As an example of Waterflow Alarm and Sprinkler Supervisory Services, an automatic extinguishing sprinkler system has a fire alarm control panel (FACP), a waterflow switch (which, in this case, is a paddle switch), and a valve tamper switch to monitor the water supply valve. Activation of the paddle switch causes an alarm at the FACP with operation of the notification appliances. Activation of the valve tamper switch causes a supervisory signal at the FACP. These systems are not to be confused with extinguishing/suppression release systems. They do not control the release of water or agents; they simply monitor the sprinkler system and notify personnel of any changes.


Pre-action systems have closed sprinkler heads. When the FACP goes into alarm, the FACP activates and opens the water solenoid valve. This action causes the sprinkler pipes to be filled with water. As soon as a sprinkler head activates due to high temperature, water is released.


Deluge systems have open sprinkler heads and require careful design to be effective and efficient. When the water solenoid valve is activated and opened by the FACP, the water is released from every sprinkler head. Usually, the FACP is programmed to activate the water upon activation of a single heat detector or only after multiple smoke detectors go into alarm. This requirement of more than one smoke detector in alarm before activating the water release valve is called “dual detector” or “cross zoning.” It is generally not desirable to release water on a single smoke detector alarm.


Fixed extinguishing systems are basically like any other system that releases agents for fire suppression. These systems are usually of the deluge type, but release fire suppression agents instead of water. Some examples of these agents are: CO2, FM200, Halon and AFFF foam. Some agents pose a health hazard to occupants and, if there is a release, a large volume of chemical will be expelled. Consequently, it is a good design practice not to release chemicals until the occupants are notified and had an opportunity to evacuate the hazard area.

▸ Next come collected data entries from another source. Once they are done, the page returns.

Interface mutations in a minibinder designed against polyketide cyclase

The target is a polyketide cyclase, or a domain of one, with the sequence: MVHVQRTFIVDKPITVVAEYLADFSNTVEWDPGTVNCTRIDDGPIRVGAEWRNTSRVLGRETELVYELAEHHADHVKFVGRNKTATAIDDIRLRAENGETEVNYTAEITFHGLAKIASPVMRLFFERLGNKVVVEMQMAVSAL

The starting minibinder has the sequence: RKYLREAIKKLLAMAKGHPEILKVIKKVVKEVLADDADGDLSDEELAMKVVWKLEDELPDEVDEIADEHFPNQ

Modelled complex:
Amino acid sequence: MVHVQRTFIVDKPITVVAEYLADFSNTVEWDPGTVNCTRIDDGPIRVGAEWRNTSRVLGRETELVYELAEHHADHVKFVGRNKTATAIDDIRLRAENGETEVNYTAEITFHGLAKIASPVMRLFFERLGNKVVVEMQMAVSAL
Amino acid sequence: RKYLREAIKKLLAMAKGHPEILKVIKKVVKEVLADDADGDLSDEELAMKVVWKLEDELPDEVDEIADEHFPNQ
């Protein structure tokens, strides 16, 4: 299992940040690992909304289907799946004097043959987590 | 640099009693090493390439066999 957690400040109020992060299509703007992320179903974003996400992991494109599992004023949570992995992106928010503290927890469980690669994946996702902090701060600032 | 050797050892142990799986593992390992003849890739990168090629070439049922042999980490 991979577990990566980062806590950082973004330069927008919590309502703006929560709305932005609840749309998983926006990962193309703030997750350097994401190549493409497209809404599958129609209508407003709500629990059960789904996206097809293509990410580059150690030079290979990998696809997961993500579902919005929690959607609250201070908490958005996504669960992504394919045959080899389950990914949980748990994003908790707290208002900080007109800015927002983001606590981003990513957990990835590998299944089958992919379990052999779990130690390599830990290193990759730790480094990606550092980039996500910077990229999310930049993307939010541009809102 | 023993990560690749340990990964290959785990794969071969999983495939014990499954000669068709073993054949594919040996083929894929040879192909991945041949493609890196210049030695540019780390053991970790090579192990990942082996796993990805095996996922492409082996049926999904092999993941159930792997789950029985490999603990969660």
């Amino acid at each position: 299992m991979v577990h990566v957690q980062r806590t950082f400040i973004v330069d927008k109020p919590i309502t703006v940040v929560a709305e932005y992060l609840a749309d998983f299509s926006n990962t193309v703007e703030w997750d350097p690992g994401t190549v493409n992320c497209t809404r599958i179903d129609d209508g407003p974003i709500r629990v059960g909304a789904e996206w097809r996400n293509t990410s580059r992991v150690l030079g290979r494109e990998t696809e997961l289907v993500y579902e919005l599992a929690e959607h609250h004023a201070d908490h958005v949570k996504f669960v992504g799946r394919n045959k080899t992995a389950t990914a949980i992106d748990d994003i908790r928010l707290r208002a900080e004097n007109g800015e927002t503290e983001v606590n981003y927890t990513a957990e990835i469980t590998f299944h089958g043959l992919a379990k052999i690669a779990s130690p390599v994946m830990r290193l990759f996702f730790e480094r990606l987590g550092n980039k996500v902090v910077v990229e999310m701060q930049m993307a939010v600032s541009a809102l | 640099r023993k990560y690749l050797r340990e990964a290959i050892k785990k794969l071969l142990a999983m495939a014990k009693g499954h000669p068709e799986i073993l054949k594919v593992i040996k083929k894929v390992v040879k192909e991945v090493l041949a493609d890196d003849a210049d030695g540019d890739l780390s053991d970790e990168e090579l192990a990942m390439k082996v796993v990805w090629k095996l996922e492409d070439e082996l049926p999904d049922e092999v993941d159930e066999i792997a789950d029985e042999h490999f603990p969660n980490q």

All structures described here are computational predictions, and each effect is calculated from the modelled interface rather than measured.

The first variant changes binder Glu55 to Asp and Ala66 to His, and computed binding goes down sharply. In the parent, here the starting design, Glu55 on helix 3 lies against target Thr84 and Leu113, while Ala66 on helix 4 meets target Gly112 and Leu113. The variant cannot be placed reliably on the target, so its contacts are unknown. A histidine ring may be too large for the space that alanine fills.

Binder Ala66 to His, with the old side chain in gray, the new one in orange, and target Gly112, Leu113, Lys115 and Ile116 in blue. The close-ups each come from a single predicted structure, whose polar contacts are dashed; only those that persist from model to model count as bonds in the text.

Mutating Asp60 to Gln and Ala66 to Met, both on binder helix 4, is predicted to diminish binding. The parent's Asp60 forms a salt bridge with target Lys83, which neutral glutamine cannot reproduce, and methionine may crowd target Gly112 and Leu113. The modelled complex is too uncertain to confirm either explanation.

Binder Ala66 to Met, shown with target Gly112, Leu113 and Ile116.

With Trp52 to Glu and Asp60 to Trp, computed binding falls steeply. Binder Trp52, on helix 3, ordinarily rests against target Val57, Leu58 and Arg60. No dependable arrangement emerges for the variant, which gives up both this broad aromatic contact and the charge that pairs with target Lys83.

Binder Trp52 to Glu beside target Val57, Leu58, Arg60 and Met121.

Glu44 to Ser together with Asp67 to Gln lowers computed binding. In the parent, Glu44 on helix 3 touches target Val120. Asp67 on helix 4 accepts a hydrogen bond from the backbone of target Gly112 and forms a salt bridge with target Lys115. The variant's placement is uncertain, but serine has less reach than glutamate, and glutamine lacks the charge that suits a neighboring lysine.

The two FM categories have different requirements. Under FM, pre-action or deluge systems must use Style D (Class A) wiring on their IDC circuits and have 90 hours of standby power. It can be batteries, or generators, but it must be acceptable to the Authority Having Jurisdiction (AHJ). Sometimes a standalone charger and batteries from an outside vendor may have to be used to meet the 90-hour standby requirements. In these instances, you must confirm whether or not the control panel is capable of operating with stand-alone battery chargers.

All fire alarm initiating and notification circuit wiring must be supervised (monitored for integrity). On extinguishing/suppression release systems, both the circuit wiring and the releasing device (e.g., solenoid coil) must be supervised. This is a requirement of NFPA 72 and the applicable sprinkler standards. This means releasing service systems are unique in that the control panel must operate the solenoid valve and actually supervise the actuating coil.

Very interesting, thanks! Is this post in response to <URL url="Fire alarm myths]this topic[/url] in at all?

Anyways, aren’t there some instances where a manual alarm activation can cause the agent to be released?

Yes, it seemed to me there is some confusion about sprinkler system operation.

Yes. Many times manual activation is included. Many agent release systems have dedicated manual release stations in the release area and/or at the FACP.

Keep in mind the information in the first post is from basic FA training materials. It is not meant to be detailed engineering information.

You will also find a pre-action sprinkler system AND agent releasing system in the same area. Common in data centers, archives, or places that store historical items. There the agent releasing system is tripped via smoke detectors (sometimes cross zoned) and the pre-action is tripped via heat detectors. The theory being if the agent runs out and fails to control the fire, the sprinklers will be tripped. You get the benefits of a water based system in such a sensitive area if you need it.

And deluge systems can be activated by either an electric solenoid (activated by a releasing panel with smoke or heat detector alarms) or by pnumatic pilot lines (closed head sprinklers). The pnumatic method needs no electricity to activate the deluge valve.

Nice job. These diagrams are very informative. Are there typically sprinkler heads located in the plenum area above a drop ceiling?

On a side note: I move to have this thread stickied. Do I have a second?

I second this motion: I’m seriously considering taking a job at a sprinkler laying firm and I think this is good information.

Not usually. The only time I’ve seen it is when you have wood frame construction above the ceiling. Most commercial office buildings, schools, health care facilities are steel construction.